──────── EXCERPTED RECORDS ────────

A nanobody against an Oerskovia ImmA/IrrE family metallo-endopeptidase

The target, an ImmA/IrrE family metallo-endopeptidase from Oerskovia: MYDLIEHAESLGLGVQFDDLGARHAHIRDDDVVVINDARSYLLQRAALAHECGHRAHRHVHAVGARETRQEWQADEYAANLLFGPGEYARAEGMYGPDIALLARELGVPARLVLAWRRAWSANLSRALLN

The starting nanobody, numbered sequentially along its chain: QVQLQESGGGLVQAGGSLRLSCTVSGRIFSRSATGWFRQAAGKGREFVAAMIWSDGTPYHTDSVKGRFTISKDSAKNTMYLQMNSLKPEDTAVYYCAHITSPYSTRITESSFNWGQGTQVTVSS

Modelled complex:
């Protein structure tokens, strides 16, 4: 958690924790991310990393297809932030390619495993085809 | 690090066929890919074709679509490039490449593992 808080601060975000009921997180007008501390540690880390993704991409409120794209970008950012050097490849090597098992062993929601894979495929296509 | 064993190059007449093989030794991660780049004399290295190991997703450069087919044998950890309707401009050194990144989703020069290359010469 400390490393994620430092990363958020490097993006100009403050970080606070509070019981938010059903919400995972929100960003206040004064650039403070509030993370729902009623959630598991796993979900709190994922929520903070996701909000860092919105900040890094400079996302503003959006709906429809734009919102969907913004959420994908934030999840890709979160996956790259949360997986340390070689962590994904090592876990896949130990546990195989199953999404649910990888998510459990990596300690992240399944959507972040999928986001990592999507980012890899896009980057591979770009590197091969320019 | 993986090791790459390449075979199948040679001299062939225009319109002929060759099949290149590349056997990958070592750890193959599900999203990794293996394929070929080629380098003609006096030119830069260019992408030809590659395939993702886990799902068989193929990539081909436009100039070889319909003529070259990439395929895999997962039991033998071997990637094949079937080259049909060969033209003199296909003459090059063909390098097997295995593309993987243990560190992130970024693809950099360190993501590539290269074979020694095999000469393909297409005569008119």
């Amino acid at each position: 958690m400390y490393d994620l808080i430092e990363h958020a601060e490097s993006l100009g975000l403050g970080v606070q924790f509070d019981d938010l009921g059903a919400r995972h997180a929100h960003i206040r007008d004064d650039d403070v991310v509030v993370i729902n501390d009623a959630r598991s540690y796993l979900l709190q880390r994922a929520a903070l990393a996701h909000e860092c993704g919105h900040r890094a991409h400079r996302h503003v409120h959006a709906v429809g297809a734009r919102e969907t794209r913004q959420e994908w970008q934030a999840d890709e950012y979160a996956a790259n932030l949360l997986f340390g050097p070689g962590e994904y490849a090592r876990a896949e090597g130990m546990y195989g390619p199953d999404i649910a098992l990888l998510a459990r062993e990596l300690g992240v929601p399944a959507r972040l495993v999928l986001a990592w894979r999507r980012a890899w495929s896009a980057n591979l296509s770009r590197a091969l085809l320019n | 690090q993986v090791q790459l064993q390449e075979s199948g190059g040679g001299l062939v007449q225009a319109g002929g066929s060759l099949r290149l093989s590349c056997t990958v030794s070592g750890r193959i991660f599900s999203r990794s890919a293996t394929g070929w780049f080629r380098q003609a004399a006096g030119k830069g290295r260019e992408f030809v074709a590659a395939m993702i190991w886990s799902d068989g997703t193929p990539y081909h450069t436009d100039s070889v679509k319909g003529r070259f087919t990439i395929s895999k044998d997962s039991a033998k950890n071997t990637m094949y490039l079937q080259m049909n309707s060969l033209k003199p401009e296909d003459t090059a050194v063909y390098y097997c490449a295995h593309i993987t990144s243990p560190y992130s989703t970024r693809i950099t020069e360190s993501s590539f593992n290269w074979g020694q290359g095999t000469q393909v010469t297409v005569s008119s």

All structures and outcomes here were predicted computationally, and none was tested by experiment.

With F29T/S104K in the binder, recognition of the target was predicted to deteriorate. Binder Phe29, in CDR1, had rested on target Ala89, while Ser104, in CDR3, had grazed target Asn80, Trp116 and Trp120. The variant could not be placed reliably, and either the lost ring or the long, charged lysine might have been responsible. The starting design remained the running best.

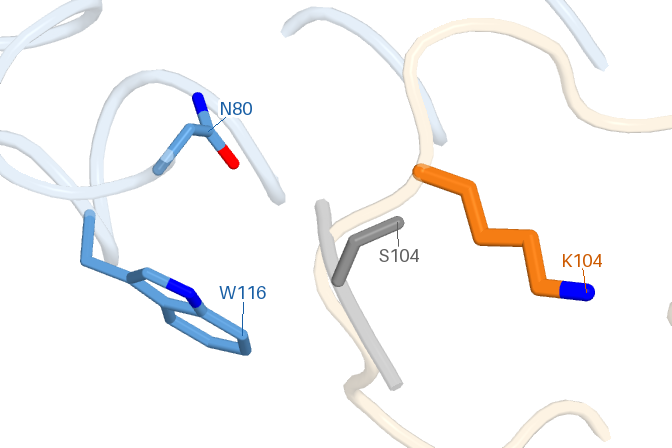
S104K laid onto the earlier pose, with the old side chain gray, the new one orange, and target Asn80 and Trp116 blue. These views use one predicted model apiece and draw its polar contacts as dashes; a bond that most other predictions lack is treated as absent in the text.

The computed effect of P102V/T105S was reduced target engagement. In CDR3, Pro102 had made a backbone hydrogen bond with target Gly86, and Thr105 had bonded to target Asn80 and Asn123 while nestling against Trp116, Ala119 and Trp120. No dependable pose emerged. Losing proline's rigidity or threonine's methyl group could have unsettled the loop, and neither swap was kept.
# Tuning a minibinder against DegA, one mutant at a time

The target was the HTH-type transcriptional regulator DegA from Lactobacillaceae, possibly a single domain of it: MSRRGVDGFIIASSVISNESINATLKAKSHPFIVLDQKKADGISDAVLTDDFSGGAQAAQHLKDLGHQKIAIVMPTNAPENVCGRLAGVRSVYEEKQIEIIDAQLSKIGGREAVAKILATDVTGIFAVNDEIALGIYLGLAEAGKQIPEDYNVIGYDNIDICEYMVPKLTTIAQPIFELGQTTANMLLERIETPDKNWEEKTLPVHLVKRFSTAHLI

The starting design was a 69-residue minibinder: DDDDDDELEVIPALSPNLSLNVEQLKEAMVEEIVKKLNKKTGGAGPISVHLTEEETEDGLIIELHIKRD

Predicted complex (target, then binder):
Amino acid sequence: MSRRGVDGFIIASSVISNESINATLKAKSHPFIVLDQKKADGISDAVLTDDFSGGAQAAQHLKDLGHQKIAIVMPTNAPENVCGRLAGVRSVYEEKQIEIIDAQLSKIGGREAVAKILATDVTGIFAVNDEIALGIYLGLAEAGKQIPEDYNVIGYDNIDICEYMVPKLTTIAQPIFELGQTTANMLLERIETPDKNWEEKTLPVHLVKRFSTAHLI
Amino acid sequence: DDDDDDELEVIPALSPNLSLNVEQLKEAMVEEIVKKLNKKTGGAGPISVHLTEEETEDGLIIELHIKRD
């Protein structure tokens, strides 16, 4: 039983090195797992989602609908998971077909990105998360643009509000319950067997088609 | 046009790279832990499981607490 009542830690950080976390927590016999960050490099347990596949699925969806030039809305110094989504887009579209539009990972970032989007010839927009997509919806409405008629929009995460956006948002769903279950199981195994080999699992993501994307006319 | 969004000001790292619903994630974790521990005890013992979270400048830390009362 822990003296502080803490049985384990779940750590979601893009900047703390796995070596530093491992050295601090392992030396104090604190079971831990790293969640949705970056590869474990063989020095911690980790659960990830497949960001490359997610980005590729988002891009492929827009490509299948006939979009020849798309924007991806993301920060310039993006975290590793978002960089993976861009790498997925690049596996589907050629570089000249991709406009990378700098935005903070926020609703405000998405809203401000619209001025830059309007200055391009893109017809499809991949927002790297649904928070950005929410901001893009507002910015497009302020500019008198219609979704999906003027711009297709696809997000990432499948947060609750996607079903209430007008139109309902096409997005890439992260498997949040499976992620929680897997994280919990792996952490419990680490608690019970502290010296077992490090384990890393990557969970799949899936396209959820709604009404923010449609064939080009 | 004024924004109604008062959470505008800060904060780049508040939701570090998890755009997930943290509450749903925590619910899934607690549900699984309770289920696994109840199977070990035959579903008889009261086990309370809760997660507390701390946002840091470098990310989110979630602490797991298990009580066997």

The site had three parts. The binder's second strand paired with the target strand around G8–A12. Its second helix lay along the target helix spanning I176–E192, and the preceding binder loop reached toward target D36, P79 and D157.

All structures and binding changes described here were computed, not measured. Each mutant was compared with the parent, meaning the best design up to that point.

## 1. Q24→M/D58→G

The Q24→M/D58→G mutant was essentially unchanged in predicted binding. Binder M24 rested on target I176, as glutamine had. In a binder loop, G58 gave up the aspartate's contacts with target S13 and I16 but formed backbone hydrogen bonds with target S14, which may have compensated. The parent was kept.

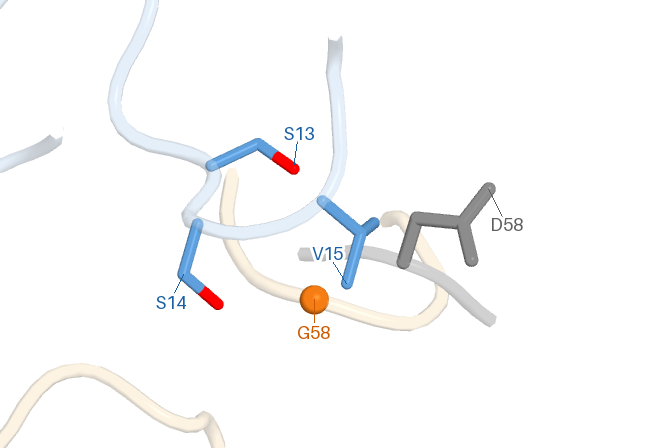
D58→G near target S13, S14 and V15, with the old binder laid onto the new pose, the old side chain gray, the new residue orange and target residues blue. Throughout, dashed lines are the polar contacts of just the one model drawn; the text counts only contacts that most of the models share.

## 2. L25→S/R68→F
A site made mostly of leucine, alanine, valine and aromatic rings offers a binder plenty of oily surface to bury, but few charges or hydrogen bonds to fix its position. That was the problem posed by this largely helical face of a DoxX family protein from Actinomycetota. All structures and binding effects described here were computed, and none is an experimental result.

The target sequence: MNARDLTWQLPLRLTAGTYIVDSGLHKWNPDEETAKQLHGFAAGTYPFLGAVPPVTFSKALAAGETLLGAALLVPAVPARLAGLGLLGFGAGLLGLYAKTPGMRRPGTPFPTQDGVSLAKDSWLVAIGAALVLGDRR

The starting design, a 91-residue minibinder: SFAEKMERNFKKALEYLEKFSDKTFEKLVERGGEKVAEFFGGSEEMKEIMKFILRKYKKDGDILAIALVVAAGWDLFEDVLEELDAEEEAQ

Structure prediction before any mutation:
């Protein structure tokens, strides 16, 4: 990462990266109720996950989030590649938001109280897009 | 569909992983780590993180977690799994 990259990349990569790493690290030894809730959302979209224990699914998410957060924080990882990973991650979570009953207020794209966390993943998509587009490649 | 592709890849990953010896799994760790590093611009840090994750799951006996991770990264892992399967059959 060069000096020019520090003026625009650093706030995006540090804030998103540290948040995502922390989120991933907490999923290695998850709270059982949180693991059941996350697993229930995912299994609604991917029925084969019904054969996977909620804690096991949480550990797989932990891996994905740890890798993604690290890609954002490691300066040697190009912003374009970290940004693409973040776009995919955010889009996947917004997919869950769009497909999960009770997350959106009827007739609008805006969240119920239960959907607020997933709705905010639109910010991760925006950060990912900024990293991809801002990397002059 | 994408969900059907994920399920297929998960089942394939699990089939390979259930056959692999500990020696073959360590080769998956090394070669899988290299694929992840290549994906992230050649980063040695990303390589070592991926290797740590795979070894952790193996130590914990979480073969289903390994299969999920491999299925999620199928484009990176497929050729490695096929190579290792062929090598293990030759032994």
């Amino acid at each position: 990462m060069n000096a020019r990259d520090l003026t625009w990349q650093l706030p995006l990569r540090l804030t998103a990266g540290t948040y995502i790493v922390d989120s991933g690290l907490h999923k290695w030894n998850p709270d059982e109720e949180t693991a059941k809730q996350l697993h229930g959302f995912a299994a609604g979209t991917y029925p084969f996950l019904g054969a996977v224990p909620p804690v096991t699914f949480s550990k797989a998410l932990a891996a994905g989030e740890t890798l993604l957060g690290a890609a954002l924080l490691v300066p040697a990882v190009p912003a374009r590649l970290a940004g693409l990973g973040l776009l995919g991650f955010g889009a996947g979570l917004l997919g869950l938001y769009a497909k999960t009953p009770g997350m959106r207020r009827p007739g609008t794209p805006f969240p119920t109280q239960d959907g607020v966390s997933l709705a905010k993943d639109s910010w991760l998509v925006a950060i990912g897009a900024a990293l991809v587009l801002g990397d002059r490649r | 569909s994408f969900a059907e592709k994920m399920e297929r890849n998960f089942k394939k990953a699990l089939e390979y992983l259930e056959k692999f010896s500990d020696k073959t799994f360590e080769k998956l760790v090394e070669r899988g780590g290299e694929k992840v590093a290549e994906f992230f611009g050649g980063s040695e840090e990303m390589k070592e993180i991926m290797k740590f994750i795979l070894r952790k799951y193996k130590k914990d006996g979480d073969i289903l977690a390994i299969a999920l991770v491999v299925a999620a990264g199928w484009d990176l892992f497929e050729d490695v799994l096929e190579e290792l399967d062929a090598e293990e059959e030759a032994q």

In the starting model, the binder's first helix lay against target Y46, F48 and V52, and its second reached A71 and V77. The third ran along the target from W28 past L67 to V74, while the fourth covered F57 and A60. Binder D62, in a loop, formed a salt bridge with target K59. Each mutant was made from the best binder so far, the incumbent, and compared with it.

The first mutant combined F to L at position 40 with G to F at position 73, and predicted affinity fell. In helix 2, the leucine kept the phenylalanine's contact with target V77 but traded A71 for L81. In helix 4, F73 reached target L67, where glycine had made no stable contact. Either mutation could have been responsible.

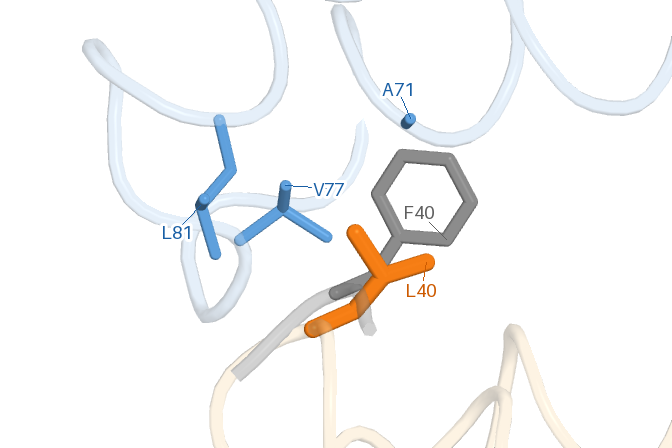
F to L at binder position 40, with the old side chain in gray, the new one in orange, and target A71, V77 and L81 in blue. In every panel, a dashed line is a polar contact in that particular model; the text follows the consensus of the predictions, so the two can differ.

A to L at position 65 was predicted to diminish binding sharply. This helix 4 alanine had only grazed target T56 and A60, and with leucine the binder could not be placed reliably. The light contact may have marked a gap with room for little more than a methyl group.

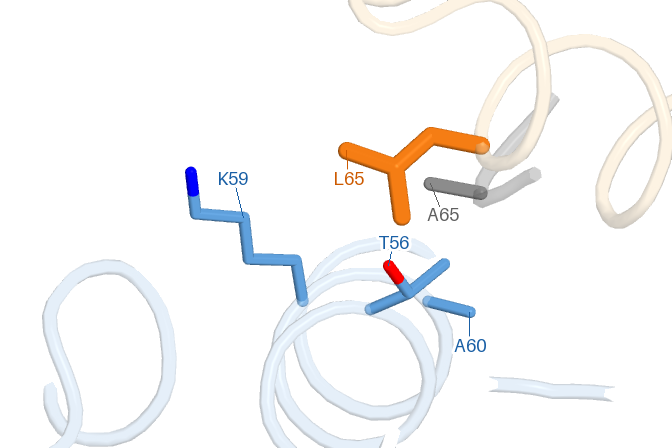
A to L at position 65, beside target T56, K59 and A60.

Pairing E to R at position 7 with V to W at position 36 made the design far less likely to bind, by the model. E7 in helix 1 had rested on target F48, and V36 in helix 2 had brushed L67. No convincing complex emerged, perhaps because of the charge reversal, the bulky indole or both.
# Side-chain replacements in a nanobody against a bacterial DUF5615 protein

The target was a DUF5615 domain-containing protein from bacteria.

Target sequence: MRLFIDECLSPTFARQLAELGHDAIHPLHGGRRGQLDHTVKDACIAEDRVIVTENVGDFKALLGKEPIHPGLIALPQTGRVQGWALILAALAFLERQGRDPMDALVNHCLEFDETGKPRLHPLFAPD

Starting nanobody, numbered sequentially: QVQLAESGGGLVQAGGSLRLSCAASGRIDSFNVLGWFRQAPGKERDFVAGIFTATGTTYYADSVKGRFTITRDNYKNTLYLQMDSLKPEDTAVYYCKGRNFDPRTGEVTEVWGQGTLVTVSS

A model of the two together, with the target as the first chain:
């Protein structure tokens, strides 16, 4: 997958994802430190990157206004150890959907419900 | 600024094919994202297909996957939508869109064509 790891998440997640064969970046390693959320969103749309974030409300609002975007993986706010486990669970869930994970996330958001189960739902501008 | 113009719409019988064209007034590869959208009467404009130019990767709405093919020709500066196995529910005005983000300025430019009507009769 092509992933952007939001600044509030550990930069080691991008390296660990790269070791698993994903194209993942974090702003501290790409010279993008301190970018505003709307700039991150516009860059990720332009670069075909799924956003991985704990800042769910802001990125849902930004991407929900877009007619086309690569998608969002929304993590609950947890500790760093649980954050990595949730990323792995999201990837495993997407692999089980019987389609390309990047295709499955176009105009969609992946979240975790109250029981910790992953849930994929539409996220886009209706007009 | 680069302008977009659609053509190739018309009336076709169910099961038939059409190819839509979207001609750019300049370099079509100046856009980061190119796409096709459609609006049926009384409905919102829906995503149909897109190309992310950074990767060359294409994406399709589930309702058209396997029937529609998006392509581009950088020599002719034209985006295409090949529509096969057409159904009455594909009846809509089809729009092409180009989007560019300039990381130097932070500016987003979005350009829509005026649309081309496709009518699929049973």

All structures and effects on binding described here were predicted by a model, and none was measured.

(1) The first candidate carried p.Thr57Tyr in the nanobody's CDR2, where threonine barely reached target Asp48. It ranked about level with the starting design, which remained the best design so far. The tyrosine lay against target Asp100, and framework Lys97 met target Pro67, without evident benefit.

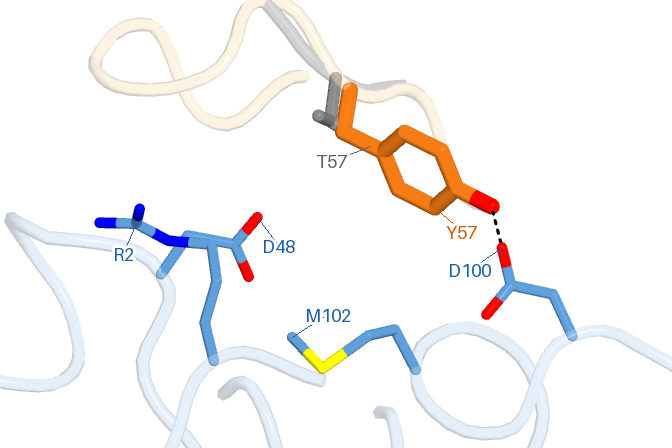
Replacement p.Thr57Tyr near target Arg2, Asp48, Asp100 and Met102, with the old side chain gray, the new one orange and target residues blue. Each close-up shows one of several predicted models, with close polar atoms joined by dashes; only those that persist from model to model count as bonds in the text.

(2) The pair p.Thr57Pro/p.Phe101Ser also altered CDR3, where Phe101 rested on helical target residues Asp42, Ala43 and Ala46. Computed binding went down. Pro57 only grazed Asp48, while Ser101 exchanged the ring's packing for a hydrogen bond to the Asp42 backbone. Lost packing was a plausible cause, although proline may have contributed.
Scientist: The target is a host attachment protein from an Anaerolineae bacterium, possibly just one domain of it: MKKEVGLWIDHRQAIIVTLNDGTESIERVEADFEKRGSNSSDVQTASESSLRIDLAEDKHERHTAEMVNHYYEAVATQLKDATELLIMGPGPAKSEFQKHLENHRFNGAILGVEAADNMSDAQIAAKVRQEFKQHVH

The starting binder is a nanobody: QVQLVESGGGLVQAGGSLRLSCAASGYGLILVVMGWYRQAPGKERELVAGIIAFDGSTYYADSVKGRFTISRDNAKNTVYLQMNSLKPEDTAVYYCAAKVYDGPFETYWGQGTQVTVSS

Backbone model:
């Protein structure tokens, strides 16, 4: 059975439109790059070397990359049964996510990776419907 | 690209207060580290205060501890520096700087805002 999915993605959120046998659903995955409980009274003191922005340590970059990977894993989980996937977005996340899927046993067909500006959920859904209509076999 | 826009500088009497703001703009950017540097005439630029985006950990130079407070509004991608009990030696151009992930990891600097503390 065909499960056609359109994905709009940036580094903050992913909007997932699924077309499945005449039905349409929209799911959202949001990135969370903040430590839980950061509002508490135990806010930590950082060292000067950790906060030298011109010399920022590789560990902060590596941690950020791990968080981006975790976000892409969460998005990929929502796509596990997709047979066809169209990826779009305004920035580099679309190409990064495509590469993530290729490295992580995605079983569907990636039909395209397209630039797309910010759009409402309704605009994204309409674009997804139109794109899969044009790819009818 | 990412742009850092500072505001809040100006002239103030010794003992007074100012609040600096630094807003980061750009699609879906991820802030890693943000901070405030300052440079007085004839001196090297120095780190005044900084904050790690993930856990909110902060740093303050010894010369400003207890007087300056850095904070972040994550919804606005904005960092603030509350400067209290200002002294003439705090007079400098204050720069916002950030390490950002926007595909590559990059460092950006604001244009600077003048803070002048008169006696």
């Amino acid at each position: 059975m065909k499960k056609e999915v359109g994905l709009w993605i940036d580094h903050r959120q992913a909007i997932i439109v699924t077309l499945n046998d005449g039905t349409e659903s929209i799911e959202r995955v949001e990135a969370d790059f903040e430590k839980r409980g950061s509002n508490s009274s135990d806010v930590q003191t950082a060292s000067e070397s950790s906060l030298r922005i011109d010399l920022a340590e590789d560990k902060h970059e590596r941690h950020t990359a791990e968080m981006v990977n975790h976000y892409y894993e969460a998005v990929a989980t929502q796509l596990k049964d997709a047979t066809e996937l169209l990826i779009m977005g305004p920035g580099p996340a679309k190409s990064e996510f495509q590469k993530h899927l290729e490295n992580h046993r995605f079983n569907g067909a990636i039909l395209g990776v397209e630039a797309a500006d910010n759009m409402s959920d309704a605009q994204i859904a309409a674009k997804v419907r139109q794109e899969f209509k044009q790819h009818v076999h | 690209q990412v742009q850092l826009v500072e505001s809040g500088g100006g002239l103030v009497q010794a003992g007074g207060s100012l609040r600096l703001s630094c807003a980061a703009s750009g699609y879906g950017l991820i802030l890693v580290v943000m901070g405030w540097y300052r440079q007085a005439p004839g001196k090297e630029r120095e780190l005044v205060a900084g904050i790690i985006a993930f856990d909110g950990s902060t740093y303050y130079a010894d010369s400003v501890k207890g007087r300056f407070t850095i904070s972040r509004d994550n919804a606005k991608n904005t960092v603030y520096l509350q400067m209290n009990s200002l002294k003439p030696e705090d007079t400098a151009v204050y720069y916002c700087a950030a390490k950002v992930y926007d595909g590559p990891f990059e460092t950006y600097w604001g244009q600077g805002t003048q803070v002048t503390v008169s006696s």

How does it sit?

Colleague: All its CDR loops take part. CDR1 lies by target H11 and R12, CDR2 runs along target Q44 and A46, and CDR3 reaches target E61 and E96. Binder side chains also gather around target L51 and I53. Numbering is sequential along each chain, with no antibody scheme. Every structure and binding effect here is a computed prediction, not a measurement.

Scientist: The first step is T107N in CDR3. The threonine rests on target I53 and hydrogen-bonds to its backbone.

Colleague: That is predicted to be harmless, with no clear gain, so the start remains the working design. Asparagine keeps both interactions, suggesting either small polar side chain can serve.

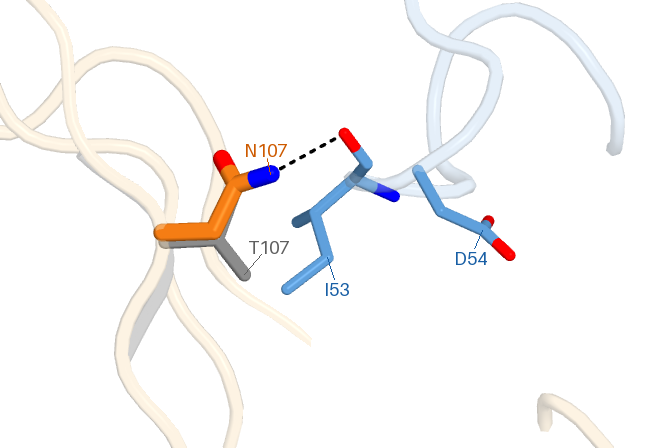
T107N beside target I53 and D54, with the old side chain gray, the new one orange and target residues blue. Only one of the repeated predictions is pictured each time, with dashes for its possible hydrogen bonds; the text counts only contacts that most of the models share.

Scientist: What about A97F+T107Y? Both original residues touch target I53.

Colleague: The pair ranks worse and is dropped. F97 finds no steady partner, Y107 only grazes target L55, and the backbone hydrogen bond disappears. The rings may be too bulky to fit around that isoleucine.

────────

TASK BRIEF => The word to look for is "counts"; copy out every line of the entries that holds it.

RESPONSE BELOW =>
D58→G near target S13, S14 and V15, with the old binder laid onto the new pose, the old side chain gray, the new residue orange and target residues blue. Throughout, dashed lines are the polar contacts of just the one model drawn; the text counts only contacts that most of the models share.
T107N beside target I53 and D54, with the old side chain gray, the new one orange and target residues blue. Only one of the repeated predictions is pictured each time, with dashes for its possible hydrogen bonds; the text counts only contacts that most of the models share.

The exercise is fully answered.